The investigators collected samples of sewage from a large university hospital; cultured, isolated, and reisolated bacteria; and then identified isolates using matrix-assisted laser desorption/ionization – time-of-flight mass spectrometry, with the genus confirmed by 16S recombinant DNA sequencing for all KPC producers. Antimicrobial susceptibility was determined with standard disc diffusion and agar dilution methods. KPC-encoding genes were searched for by amplification, using polymerase chain reactions, and then by doing Southern blots, using a probe specific for the bla KPC-2 gene.

A total of 130 Gram-negative bacteria types were recovered from the sewage, of which 21 carried the KPC-encoding gene. The majority of isolates were Enterobacter, Citrobacter, Kluyvera, and Raoultella species. Bacterial mating assays were successful for all isolates, indicating that the gene was carried on plasmids.

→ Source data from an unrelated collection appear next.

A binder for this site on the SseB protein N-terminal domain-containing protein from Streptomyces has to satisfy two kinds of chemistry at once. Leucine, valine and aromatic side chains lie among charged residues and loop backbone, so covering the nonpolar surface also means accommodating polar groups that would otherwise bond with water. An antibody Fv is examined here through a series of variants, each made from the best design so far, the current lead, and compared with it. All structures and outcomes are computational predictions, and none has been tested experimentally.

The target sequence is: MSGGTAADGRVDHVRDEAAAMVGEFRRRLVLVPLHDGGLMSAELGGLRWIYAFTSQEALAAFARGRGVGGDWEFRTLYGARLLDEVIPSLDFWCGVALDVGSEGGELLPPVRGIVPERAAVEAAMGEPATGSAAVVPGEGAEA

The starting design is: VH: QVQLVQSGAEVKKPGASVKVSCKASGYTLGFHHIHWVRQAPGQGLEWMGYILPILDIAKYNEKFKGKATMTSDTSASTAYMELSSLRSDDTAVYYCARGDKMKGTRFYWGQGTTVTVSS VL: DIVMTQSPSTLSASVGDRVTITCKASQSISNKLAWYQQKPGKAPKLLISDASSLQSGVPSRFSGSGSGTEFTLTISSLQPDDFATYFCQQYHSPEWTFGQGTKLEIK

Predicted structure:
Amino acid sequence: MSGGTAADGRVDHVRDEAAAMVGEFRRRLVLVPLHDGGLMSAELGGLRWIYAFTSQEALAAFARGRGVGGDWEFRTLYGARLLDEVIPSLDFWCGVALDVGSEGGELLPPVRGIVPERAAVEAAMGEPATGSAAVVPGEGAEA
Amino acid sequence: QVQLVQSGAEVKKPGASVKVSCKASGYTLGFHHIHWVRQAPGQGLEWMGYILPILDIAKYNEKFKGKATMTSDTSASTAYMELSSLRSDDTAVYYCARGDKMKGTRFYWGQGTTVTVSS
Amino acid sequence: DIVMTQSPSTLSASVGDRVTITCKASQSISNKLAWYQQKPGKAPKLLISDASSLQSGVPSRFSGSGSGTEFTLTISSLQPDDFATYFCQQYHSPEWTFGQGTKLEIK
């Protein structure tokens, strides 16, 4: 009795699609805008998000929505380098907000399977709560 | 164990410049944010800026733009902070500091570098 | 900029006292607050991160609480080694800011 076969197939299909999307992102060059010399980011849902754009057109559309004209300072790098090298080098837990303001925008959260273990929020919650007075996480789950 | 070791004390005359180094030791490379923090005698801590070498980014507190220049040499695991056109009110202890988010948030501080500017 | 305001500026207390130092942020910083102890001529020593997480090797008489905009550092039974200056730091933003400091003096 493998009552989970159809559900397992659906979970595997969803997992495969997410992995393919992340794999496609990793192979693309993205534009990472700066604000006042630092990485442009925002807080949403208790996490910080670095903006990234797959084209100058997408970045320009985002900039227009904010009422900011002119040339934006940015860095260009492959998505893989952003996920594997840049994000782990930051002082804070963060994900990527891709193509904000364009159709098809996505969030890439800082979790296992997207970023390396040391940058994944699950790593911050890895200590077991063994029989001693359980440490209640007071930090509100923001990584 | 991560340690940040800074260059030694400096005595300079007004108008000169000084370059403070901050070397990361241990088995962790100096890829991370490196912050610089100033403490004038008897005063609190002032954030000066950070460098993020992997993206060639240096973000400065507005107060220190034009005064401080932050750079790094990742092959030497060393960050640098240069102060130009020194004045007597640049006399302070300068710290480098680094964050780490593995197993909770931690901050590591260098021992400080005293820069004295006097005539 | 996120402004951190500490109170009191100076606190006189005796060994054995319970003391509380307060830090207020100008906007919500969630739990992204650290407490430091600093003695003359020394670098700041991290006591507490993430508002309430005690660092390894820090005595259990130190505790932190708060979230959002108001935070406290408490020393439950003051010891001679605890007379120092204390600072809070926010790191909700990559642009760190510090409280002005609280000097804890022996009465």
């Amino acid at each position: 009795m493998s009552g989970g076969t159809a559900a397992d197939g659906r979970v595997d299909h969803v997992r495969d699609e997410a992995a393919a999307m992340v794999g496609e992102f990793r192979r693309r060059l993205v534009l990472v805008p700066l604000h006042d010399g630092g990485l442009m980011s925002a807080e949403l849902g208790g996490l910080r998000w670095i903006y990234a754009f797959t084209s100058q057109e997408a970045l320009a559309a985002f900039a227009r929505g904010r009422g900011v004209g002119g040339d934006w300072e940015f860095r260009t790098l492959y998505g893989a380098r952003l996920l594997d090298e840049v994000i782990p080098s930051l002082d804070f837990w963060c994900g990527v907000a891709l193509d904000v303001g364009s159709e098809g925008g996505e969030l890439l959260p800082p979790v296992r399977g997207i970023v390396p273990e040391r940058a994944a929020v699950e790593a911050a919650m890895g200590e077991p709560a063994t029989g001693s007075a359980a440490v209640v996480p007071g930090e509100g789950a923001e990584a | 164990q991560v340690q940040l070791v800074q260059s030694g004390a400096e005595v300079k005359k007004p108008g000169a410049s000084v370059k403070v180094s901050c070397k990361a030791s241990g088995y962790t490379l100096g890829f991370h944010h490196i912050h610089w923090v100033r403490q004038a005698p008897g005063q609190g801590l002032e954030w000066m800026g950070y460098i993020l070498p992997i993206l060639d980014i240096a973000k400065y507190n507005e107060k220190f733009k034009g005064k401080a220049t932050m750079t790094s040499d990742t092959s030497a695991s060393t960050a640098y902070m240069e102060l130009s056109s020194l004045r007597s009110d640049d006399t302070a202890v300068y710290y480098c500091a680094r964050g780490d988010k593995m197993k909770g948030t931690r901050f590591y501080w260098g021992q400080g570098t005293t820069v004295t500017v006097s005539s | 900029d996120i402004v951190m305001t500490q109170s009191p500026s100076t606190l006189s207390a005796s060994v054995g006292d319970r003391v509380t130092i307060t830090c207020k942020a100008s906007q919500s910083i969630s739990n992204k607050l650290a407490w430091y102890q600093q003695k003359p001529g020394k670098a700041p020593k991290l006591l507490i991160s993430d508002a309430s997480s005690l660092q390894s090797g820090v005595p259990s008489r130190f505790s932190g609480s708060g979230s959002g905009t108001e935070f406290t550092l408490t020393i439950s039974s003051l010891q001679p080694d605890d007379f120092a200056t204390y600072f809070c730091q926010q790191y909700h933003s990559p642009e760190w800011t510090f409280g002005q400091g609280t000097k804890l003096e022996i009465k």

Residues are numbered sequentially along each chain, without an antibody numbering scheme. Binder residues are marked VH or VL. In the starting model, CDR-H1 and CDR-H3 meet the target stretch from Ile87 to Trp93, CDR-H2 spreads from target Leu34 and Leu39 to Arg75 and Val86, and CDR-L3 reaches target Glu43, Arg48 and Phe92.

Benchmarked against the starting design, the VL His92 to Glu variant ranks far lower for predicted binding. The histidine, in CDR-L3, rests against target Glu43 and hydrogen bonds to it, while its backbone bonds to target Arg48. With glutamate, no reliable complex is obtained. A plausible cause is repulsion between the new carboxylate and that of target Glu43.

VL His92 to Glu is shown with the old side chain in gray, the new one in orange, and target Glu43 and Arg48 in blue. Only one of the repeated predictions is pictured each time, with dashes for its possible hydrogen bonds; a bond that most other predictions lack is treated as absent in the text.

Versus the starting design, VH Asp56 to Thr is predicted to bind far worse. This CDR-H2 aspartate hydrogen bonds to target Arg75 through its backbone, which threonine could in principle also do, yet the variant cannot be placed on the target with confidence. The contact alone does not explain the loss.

For the first time, KPC was identified in Aeromonas and Kluyvera species, considered to be predominantly environmental bacteria. No clinical isolates of these bacteria producing KPC were recovered by the microbiology laboratory during the study period, suggesting that the bacteria had picked up the KPC-encoding gene in the hospital's sewage. The investigators therefore concluded that these species could act as opportunistic pathogens or resistance reservoirs that might accelerate antimicrobial resistance in the community.

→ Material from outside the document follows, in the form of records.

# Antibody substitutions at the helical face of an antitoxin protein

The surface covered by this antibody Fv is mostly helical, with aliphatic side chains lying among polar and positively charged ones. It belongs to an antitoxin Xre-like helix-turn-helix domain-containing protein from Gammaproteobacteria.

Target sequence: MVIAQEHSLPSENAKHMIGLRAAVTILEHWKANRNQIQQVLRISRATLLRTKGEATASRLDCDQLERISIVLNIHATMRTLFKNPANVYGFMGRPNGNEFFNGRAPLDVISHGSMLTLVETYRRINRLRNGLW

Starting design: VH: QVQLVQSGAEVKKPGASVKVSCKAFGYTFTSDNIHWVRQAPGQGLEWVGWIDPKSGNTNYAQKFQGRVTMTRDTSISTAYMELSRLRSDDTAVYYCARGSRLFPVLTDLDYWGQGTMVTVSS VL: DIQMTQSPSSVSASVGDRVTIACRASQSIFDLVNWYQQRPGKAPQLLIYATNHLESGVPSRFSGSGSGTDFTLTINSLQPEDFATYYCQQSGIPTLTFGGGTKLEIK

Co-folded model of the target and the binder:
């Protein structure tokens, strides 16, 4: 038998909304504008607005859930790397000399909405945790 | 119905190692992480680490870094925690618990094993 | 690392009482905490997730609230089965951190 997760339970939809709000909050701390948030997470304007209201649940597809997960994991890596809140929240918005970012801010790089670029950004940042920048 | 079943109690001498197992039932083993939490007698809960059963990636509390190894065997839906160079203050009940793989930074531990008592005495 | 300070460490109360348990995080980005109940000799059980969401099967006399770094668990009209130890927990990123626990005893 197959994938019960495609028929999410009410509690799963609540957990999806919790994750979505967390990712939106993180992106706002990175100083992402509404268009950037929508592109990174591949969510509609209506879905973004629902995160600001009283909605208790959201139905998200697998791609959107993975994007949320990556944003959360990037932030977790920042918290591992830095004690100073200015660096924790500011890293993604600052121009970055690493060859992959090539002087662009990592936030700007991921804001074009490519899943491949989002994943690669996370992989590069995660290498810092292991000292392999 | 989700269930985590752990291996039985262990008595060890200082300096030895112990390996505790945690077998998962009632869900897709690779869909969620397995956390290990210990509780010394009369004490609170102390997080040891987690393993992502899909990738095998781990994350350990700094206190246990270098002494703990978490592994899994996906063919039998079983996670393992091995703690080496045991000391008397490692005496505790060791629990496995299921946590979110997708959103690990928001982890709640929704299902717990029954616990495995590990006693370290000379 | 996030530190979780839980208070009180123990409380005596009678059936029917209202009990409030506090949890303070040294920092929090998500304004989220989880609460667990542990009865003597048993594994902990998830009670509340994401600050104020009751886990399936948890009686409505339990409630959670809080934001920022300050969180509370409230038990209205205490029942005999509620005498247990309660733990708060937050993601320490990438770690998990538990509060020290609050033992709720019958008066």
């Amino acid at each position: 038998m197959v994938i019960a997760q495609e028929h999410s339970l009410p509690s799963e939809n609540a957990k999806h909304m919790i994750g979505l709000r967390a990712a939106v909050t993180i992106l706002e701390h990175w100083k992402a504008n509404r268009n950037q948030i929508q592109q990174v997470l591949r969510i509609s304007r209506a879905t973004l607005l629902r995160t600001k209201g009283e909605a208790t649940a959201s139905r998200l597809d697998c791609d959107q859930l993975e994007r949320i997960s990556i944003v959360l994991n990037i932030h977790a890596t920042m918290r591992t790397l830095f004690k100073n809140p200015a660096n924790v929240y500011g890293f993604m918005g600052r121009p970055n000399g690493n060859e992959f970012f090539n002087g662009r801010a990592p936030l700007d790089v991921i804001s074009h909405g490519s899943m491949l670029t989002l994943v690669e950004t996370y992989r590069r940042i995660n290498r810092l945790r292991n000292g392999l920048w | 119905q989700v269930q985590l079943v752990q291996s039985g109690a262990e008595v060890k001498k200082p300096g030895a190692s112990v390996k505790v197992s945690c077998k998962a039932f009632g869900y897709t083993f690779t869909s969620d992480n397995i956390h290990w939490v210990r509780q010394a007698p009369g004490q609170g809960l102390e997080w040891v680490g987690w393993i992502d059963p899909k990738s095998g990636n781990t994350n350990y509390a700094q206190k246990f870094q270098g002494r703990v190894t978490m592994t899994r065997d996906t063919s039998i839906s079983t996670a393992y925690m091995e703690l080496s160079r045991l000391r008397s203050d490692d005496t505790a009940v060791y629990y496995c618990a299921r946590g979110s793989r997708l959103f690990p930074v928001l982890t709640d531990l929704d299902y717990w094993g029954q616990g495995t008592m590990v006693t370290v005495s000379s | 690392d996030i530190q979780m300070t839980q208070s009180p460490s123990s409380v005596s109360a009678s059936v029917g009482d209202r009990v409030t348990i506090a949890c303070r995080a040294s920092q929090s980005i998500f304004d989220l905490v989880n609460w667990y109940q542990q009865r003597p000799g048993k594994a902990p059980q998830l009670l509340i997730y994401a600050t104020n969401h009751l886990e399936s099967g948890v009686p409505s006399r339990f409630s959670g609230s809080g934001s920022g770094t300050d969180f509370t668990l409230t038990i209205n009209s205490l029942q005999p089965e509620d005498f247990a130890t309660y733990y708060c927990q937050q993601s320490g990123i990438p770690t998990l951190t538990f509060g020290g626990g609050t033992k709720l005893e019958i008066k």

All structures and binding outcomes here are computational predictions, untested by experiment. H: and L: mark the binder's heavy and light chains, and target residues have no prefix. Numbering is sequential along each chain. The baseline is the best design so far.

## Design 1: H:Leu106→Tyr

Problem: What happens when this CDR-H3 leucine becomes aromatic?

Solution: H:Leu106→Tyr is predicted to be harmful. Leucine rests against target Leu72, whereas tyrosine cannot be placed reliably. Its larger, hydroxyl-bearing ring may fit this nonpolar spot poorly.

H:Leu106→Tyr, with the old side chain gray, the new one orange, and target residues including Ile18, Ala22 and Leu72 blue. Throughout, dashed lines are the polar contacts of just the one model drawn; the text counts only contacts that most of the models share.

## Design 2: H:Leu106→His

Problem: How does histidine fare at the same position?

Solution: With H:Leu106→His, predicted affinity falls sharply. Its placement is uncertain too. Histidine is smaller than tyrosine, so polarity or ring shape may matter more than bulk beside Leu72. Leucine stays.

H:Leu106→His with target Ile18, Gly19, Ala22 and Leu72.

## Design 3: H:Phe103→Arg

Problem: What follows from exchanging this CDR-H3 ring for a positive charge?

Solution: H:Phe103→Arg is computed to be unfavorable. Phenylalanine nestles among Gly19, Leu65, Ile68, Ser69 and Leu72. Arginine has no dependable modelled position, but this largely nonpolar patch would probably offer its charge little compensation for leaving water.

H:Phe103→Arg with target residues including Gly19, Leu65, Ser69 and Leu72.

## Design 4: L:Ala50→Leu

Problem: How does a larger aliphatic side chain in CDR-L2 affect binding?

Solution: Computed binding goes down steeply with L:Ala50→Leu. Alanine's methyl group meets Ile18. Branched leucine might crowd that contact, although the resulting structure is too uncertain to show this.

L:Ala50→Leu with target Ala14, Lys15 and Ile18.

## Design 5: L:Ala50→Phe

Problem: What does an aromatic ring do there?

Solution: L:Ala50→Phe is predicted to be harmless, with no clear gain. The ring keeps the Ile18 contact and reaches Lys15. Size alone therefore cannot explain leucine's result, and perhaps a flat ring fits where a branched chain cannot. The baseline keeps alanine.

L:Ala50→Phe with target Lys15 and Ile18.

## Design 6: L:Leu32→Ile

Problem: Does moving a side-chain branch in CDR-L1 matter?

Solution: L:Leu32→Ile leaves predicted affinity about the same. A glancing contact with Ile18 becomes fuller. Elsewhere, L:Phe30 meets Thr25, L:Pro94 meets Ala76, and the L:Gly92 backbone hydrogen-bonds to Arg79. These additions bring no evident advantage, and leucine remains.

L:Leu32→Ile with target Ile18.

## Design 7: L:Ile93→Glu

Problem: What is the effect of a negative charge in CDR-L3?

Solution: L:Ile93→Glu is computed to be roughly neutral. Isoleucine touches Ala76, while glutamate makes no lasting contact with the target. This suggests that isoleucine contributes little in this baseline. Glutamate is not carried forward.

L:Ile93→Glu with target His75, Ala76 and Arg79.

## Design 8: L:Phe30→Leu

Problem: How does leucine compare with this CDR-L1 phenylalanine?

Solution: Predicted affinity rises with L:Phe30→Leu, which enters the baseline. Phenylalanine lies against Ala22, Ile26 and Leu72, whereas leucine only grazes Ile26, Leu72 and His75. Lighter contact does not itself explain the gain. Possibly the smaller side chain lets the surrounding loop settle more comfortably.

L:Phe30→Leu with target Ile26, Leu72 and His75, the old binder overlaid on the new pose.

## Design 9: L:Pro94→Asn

"We don't know...if these isolates will survive carrying the resistance genes in the environment or not," Dr. Gales told Medscape Medical News. She plans a second phase of the study to sample water in reservoirs after it has been through the community sewage treatment process.

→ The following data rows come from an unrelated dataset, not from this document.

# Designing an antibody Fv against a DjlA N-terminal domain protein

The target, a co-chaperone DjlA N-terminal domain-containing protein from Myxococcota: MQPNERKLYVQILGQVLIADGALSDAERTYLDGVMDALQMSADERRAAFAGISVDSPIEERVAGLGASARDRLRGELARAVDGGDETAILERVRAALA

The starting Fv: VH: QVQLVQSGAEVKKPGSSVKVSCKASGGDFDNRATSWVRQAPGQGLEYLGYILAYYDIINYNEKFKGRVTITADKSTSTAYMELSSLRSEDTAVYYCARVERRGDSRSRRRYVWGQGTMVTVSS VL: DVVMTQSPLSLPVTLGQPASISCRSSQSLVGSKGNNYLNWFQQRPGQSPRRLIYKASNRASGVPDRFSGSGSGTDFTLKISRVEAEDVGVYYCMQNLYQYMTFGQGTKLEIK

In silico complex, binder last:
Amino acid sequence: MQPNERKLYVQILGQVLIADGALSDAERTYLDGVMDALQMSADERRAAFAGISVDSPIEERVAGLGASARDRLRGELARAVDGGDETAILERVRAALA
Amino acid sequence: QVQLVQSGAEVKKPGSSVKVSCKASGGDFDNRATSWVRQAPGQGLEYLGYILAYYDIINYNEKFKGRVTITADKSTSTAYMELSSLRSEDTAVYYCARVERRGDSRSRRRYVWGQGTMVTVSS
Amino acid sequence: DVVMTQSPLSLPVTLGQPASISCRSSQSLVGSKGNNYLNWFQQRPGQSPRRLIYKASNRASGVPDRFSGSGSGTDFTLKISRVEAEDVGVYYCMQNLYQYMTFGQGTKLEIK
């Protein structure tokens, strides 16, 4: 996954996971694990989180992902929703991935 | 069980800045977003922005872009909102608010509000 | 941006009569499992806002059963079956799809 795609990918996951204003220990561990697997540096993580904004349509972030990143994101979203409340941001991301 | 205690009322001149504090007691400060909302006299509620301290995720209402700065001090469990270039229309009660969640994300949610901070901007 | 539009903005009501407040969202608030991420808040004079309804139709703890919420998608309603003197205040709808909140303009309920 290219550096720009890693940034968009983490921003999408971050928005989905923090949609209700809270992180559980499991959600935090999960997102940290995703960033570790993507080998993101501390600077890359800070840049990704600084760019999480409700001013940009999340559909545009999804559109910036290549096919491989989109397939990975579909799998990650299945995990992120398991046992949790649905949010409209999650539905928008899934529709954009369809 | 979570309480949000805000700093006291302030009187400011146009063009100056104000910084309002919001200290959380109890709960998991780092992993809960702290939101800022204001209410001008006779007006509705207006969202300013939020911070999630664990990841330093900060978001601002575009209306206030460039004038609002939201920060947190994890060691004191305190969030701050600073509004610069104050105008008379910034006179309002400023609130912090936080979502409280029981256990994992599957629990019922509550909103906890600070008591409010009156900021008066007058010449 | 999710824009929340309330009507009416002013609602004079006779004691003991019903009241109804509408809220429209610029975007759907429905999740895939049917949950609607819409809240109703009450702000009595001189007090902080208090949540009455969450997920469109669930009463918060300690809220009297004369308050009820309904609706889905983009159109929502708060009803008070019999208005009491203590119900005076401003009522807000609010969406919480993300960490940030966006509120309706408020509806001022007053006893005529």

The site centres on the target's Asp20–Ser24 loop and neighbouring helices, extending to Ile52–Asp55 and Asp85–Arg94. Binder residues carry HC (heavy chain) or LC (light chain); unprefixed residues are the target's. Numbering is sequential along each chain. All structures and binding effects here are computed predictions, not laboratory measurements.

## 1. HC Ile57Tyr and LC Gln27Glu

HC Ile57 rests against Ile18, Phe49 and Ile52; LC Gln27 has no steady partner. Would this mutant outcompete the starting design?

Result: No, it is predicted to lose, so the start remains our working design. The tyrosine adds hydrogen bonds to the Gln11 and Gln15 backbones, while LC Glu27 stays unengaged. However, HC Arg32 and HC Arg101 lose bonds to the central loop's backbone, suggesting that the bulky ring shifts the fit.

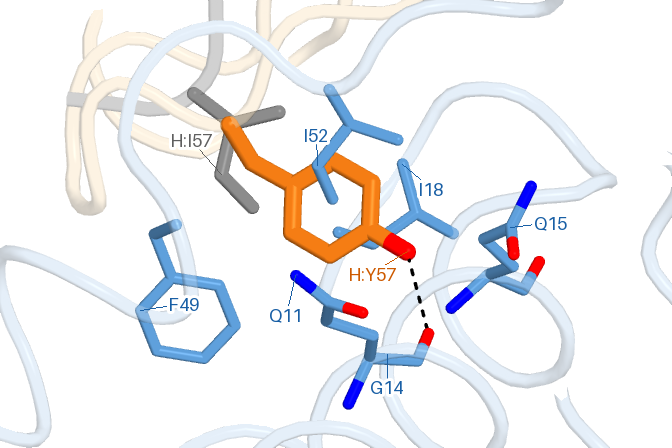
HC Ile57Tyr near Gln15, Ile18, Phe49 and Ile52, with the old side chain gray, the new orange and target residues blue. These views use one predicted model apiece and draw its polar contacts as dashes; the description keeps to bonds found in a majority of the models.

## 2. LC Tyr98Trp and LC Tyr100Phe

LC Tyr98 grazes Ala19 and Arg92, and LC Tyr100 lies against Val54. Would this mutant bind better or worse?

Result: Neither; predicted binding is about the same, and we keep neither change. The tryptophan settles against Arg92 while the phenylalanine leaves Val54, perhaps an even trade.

She hesitates to make any recommendations on the basis of the study's findings. "For most individuals, it will not make any difference, but for immunocompromised patients or for special situations, maybe," she said.

As an example of what can happen when certain genes get together, she cited a recent outbreak of disease in Germany caused by Escherichia coli. "The problem is the environment, and [bacteria] are exchanging information. The E coli in Germany have 2 different mechanisms of virulence that were together in 1 isolate," Dr. Gales said.

Jesús Rodriguez-Baño, MD, PhD, head of infectious diseases at University Hospital Macarena in Seville, Spain, told Medscape Medical News that he found the study "absolutely interesting because there are many obscure areas in the epidemiology of resistance genes and the reservoirs that we don't understand very well."

Because patients who are admitted to a hospital are at high risk of harboring resistant bacteria, he said, the study is an important step in gaining insight into how bacteria and genes behave in other environments.

"This is like looking at one point of the whole epidemiological channel," Dr. Rodriguez-Baño pointed out. "It will also be very important to see if the resistance genes that are isolated in the sewage are the same as those that are endemic or epidemic within a single area hospital, so that we can have the whole picture of the epidemiology."

Seeing how resistance genes get into the hospital and into epidemic clones from bacteria outside the hospital, and how spread within the hospital environment influences what happens outside of it, "is a new way of looking at this epidemiological relationship between genes," he said.

The study received no commercial support. Dr. Gales reports being a consultant to Pfizer and Novartis, but said these relationships are not relevant to this study. Dr. Rodriguez-Baño has disclosed no relevant financial relationships.

51st Interscience Conference on Antimicrobial Agents and Chemotherapy (ICAAC): Abstract C2-669. Presented September 18, 2011.